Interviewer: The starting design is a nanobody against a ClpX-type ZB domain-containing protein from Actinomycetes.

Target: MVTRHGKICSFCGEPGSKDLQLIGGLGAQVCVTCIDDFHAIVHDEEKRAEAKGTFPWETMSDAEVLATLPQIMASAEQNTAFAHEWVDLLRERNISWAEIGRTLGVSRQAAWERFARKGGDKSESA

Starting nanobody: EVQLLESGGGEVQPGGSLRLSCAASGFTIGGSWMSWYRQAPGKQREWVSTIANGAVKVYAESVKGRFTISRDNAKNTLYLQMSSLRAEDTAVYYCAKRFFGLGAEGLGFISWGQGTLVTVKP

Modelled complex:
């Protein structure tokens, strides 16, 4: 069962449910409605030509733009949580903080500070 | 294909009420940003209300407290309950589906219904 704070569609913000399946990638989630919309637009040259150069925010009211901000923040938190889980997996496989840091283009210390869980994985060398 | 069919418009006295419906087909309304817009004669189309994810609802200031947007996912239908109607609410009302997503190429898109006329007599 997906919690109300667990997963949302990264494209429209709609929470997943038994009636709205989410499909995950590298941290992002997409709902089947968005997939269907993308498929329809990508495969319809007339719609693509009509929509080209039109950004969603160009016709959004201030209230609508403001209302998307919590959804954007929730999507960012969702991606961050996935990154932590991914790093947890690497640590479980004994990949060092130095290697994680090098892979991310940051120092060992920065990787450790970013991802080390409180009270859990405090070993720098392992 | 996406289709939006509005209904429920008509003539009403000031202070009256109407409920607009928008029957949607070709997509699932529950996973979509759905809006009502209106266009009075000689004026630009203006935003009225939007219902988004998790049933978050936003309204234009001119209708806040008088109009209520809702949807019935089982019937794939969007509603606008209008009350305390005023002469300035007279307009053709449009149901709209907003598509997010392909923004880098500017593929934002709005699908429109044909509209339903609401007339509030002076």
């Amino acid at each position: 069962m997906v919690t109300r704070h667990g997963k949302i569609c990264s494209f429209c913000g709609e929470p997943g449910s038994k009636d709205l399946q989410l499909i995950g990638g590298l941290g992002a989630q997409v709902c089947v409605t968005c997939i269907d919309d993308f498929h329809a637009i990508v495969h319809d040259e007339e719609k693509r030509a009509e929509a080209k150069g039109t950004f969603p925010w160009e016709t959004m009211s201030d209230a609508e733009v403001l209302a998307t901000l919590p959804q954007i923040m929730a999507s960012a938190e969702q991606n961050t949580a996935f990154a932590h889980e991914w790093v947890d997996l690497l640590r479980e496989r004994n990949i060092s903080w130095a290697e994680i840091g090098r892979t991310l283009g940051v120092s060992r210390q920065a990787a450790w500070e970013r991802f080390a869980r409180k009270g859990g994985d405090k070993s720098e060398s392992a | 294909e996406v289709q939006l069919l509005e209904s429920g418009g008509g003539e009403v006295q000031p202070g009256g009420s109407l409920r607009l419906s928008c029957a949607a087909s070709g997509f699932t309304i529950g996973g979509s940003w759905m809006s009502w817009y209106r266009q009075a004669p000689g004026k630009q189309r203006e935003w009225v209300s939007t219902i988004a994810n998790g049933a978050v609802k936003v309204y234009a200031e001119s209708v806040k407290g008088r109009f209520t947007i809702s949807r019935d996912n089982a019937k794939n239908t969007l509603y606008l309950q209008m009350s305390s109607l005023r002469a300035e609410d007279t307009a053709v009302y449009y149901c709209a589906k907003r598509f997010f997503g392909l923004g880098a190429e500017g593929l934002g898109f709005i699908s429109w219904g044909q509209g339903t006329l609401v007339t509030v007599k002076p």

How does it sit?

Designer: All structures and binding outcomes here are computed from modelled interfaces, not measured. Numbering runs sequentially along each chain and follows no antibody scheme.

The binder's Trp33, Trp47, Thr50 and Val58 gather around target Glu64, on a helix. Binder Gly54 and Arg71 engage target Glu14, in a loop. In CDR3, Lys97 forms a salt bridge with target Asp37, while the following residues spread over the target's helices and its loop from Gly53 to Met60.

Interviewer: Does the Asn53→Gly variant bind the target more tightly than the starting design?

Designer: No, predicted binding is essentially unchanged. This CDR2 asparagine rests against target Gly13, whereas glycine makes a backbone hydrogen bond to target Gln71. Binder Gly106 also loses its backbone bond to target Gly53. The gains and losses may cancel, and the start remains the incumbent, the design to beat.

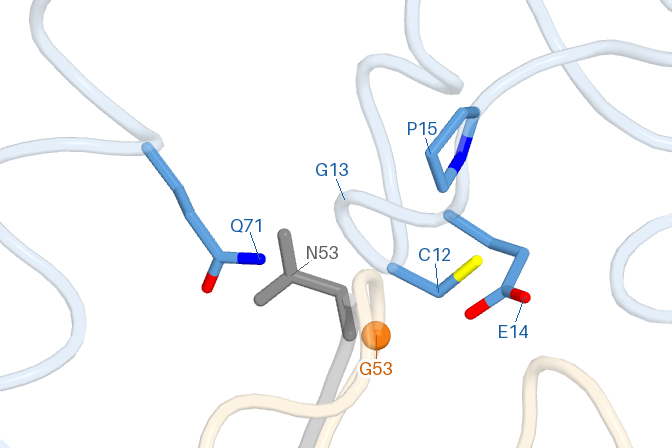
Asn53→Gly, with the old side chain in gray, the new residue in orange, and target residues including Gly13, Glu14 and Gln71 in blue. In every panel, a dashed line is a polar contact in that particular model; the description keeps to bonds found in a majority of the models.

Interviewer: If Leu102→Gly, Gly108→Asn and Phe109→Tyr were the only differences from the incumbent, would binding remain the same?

Task brief: The expected result is a copy of each line in the records where "nanobody" appears.

Final answer:
Interviewer: The starting design is a nanobody against a ClpX-type ZB domain-containing protein from Actinomycetes.
Starting nanobody: EVQLLESGGGEVQPGGSLRLSCAASGFTIGGSWMSWYRQAPGKQREWVSTIANGAVKVYAESVKGRFTISRDNAKNTLYLQMSSLRAEDTAVYYCAKRFFGLGAEGLGFISWGQGTLVTVKP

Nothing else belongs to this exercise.